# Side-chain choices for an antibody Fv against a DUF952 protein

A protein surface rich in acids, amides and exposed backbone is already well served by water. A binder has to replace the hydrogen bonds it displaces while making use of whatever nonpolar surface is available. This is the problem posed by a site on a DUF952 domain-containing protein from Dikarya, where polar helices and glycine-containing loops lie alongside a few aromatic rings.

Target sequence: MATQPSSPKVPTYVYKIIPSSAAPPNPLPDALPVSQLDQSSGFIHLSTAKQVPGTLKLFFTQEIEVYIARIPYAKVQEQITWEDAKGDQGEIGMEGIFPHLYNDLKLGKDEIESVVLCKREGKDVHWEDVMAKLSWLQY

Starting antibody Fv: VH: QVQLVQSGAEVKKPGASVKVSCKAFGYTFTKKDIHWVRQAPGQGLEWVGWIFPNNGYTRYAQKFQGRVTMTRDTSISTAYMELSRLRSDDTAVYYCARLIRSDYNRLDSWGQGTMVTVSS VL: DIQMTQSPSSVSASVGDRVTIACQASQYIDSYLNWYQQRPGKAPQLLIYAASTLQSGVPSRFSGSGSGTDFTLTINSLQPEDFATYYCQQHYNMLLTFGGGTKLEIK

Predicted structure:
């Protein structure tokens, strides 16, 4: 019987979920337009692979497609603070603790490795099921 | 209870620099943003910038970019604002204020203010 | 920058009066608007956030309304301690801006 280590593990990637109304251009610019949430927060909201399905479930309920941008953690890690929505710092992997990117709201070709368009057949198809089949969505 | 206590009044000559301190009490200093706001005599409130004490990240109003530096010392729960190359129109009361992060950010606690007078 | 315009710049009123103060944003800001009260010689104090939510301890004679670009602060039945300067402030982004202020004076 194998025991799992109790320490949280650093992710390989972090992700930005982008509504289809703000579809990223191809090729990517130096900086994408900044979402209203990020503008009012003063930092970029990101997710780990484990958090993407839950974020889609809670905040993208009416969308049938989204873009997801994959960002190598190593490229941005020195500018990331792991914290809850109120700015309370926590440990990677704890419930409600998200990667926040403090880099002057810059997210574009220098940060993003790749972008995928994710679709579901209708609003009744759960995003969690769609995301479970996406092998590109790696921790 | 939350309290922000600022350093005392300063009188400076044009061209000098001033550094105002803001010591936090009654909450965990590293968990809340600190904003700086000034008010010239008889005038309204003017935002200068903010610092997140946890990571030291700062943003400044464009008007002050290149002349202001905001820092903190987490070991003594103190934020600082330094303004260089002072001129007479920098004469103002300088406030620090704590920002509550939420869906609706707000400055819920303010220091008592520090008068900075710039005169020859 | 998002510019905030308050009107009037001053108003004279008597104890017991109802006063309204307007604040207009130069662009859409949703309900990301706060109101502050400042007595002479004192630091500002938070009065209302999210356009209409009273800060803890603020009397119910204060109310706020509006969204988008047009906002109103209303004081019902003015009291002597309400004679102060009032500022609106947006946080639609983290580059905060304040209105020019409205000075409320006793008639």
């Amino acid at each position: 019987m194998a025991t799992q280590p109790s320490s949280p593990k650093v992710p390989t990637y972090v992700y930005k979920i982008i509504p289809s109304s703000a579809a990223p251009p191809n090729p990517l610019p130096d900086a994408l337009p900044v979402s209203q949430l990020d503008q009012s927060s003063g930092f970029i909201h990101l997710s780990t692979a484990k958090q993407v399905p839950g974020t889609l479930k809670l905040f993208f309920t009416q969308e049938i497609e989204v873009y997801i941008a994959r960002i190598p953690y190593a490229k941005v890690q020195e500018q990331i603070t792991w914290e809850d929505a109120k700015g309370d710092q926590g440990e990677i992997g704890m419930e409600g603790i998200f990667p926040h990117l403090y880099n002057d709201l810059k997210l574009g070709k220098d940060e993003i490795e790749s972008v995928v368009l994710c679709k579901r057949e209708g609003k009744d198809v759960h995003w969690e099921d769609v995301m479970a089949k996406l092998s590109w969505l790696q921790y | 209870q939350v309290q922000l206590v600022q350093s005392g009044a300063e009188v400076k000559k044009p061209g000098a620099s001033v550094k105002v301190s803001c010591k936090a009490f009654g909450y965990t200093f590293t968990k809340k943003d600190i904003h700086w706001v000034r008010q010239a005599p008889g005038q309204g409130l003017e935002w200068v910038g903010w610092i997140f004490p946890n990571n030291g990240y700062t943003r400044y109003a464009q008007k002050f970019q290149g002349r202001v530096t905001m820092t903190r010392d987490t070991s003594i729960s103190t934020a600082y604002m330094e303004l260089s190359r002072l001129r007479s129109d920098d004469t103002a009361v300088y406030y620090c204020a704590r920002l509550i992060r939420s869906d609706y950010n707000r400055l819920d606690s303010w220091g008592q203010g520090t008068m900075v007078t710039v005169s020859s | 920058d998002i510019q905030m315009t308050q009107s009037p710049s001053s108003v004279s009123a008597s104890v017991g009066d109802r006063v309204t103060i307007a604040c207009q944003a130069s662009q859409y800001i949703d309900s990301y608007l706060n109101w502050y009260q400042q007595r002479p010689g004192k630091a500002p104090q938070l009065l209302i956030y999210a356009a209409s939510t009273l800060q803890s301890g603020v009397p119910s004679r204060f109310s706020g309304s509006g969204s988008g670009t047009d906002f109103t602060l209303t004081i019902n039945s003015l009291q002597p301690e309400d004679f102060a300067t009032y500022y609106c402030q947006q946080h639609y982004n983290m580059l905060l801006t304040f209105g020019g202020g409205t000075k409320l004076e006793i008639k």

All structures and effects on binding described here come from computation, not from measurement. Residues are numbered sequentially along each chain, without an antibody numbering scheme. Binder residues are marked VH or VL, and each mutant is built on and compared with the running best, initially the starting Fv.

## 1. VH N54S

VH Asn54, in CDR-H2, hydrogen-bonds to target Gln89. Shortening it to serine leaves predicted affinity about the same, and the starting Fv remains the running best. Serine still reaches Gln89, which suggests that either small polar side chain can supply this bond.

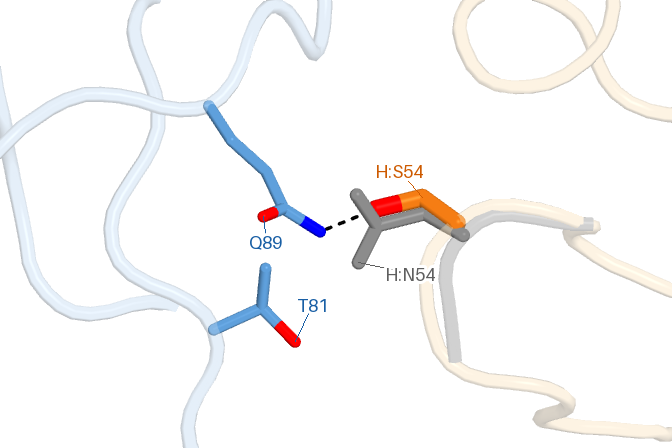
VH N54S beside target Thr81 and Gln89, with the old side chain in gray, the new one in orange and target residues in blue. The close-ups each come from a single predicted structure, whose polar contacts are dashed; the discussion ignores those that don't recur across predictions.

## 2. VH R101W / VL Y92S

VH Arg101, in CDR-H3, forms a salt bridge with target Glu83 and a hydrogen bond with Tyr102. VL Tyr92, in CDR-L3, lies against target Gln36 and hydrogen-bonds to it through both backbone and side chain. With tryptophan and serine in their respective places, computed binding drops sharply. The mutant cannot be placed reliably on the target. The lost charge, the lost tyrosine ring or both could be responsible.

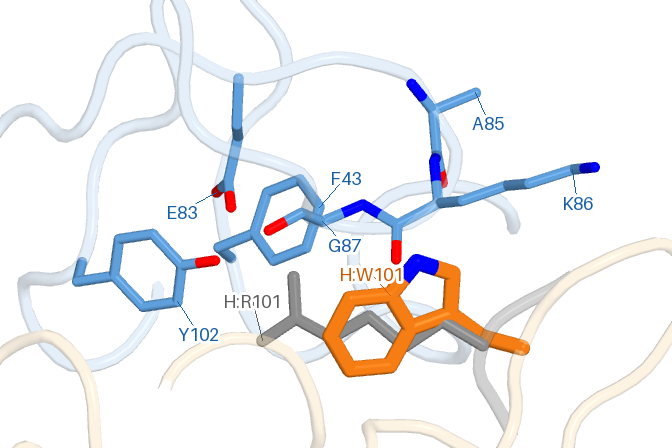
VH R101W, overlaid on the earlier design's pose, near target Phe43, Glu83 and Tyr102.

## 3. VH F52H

---

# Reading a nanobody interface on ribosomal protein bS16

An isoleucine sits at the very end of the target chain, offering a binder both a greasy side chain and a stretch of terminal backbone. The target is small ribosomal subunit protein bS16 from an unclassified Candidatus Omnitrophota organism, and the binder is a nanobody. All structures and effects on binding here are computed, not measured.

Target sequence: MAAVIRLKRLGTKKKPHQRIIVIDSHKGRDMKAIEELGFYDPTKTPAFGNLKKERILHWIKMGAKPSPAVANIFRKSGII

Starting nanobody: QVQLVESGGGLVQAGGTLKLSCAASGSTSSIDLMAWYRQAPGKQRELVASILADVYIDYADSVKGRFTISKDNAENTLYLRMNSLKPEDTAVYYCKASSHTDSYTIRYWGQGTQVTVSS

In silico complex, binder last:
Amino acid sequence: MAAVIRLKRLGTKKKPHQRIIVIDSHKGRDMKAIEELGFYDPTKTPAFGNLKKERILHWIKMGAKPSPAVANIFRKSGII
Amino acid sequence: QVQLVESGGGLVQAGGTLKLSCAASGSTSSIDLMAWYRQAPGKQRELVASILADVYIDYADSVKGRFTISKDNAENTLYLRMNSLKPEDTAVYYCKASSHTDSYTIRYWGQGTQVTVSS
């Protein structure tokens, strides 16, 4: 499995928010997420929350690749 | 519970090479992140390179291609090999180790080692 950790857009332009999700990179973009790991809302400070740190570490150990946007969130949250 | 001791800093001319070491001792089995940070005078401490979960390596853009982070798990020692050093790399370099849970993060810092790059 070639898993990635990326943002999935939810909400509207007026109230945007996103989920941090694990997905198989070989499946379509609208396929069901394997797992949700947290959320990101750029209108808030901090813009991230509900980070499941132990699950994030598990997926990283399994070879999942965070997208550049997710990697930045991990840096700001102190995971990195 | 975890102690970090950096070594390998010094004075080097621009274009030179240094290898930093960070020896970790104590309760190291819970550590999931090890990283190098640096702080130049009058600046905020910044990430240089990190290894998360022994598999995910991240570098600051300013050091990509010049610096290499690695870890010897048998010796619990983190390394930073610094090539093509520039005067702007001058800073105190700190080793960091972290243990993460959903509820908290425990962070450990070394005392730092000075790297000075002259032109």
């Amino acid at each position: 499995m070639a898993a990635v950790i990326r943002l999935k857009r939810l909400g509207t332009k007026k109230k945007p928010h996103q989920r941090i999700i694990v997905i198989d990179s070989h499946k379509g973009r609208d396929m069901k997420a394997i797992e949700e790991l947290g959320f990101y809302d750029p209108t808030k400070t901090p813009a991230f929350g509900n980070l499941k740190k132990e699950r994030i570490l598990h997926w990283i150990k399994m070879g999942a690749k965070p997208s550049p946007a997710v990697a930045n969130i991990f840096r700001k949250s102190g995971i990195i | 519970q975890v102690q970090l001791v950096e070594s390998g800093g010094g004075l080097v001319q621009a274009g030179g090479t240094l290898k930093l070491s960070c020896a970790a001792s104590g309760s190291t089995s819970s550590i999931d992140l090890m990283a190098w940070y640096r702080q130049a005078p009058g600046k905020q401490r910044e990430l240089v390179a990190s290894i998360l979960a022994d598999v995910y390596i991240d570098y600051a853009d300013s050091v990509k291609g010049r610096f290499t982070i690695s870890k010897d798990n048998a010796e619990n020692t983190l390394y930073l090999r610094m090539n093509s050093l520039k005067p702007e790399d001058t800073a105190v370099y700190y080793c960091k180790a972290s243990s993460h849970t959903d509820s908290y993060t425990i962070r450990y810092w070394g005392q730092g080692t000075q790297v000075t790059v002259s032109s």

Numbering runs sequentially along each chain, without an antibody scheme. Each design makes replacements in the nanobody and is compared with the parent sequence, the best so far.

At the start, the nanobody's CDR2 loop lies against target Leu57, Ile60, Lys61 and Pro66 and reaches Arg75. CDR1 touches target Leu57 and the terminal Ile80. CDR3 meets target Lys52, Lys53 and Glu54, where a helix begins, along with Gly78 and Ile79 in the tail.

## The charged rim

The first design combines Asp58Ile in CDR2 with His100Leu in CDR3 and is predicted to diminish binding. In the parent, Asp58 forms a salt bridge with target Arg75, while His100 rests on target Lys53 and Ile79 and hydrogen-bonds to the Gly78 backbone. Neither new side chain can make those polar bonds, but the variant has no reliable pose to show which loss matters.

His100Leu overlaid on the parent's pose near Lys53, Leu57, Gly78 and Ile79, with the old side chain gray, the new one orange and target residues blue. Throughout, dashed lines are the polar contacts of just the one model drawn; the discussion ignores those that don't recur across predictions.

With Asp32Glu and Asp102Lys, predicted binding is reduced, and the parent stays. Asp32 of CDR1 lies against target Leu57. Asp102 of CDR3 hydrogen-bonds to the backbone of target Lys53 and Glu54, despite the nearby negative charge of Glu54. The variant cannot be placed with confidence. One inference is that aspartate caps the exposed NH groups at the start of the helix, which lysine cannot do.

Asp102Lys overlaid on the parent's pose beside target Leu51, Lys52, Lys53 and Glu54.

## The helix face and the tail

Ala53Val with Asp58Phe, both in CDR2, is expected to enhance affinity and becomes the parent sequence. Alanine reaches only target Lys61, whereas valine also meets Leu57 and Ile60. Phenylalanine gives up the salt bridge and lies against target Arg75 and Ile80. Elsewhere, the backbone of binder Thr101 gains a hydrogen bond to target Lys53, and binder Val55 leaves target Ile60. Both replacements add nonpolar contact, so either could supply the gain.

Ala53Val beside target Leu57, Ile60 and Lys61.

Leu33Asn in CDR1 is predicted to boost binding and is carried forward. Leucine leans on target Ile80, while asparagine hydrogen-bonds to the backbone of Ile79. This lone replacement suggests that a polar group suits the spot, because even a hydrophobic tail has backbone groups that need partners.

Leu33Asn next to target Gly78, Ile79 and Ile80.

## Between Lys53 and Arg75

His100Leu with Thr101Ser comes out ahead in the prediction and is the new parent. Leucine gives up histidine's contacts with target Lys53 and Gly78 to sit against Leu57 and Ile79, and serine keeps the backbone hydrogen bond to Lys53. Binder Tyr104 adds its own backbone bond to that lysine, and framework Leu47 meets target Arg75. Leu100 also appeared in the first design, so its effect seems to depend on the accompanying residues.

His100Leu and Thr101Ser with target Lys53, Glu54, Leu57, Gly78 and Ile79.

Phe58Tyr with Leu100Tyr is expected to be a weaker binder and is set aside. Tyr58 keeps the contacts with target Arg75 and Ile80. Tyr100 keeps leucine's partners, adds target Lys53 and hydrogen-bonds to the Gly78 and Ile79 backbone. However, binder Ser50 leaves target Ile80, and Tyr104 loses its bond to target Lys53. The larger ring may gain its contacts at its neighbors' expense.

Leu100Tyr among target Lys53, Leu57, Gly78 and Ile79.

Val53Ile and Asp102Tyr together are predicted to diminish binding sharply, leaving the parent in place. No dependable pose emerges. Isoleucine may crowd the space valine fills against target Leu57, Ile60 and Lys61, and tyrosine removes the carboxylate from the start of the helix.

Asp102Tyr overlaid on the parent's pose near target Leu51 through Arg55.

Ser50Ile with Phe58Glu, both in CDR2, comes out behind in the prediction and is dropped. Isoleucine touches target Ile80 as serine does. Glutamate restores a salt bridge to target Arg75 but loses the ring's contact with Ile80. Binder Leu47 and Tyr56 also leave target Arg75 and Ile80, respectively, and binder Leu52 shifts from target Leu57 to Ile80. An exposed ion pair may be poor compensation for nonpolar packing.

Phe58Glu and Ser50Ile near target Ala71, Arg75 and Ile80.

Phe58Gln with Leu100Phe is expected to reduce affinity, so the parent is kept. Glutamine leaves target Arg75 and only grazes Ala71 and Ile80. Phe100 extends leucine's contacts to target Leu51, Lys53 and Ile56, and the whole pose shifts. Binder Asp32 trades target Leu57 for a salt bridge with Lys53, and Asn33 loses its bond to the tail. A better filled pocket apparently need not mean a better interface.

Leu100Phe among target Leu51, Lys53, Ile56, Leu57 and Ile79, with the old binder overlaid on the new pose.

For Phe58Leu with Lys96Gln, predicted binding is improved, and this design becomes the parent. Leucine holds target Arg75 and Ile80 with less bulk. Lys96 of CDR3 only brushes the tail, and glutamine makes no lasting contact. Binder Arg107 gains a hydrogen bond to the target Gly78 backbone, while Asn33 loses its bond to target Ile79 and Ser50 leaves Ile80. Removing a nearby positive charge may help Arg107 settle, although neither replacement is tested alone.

---

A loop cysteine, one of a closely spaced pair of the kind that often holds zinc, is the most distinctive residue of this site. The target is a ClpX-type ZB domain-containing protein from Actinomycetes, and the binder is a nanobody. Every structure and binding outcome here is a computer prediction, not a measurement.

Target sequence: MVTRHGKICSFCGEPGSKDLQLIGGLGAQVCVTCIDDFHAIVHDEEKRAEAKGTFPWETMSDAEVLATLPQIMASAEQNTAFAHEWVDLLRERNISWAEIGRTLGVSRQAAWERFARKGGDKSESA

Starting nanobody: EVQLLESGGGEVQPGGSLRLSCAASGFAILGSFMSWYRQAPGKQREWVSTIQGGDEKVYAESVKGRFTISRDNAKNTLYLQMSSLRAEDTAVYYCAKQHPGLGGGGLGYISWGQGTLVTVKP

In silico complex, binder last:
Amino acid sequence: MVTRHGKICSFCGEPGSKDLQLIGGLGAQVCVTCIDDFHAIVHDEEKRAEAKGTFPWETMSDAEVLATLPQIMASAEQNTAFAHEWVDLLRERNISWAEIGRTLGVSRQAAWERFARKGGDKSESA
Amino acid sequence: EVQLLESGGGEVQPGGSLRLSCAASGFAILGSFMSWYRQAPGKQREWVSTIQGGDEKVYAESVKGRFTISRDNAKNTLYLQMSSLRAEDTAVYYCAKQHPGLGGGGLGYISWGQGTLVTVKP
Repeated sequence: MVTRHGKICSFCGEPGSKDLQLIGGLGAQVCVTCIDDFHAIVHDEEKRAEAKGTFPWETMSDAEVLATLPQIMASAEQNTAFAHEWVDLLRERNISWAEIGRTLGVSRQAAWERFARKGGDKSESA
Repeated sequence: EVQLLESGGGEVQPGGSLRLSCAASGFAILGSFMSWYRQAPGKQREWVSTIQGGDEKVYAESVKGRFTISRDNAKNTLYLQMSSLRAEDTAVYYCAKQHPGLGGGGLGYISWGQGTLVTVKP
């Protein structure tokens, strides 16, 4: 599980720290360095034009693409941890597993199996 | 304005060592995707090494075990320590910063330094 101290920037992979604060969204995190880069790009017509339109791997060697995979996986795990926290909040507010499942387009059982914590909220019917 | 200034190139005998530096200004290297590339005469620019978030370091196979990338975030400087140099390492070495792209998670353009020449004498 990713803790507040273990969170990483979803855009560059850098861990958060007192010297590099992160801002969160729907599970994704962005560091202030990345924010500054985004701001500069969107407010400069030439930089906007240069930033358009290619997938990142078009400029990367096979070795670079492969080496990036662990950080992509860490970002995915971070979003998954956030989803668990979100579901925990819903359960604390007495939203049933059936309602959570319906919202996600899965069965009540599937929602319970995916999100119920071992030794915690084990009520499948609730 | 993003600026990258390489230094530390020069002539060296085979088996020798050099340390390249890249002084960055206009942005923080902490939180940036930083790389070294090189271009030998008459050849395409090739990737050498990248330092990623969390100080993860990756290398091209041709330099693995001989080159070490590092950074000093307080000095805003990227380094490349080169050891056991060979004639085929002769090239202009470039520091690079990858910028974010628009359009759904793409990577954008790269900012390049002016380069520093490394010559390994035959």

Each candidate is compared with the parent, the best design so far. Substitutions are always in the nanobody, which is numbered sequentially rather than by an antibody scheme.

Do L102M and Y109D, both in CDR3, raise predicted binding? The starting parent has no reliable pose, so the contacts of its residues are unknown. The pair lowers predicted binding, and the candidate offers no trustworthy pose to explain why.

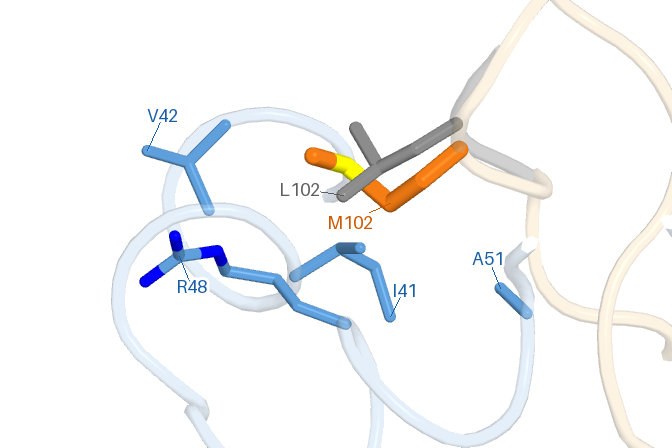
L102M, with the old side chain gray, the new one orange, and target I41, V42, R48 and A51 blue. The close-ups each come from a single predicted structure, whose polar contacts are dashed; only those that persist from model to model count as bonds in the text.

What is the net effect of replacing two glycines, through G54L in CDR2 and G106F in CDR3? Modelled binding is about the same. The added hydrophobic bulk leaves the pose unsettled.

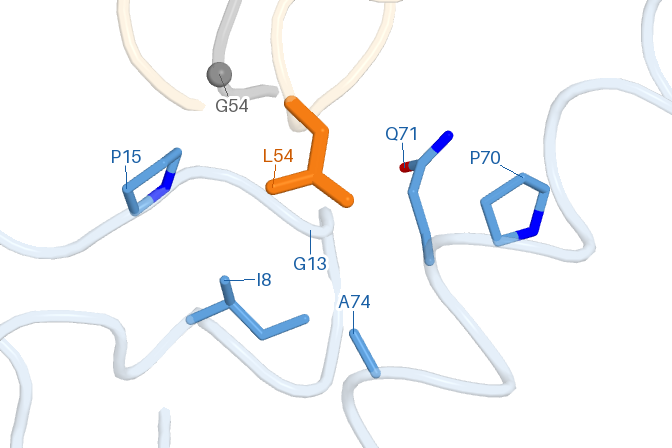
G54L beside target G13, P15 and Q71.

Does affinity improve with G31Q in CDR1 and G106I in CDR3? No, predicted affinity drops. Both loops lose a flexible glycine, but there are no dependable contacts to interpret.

* BRIEF
Extract from the listing above the lines between the line containing "Leu33Asn in CDR1" and the line containing "Leu100Tyr among target", keeping both of those lines. Output nothing else.

* EXERCISE SOLUTION
Leu33Asn in CDR1 is predicted to boost binding and is carried forward. Leucine leans on target Ile80, while asparagine hydrogen-bonds to the backbone of Ile79. This lone replacement suggests that a polar group suits the spot, because even a hydrophobic tail has backbone groups that need partners.

Leu33Asn next to target Gly78, Ile79 and Ile80.

## Between Lys53 and Arg75

His100Leu with Thr101Ser comes out ahead in the prediction and is the new parent. Leucine gives up histidine's contacts with target Lys53 and Gly78 to sit against Leu57 and Ile79, and serine keeps the backbone hydrogen bond to Lys53. Binder Tyr104 adds its own backbone bond to that lysine, and framework Leu47 meets target Arg75. Leu100 also appeared in the first design, so its effect seems to depend on the accompanying residues.

His100Leu and Thr101Ser with target Lys53, Glu54, Leu57, Gly78 and Ile79.

Phe58Tyr with Leu100Tyr is expected to be a weaker binder and is set aside. Tyr58 keeps the contacts with target Arg75 and Ile80. Tyr100 keeps leucine's partners, adds target Lys53 and hydrogen-bonds to the Gly78 and Ile79 backbone. However, binder Ser50 leaves target Ile80, and Tyr104 loses its bond to target Lys53. The larger ring may gain its contacts at its neighbors' expense.

Leu100Tyr among target Lys53, Leu57, Gly78 and Ile79.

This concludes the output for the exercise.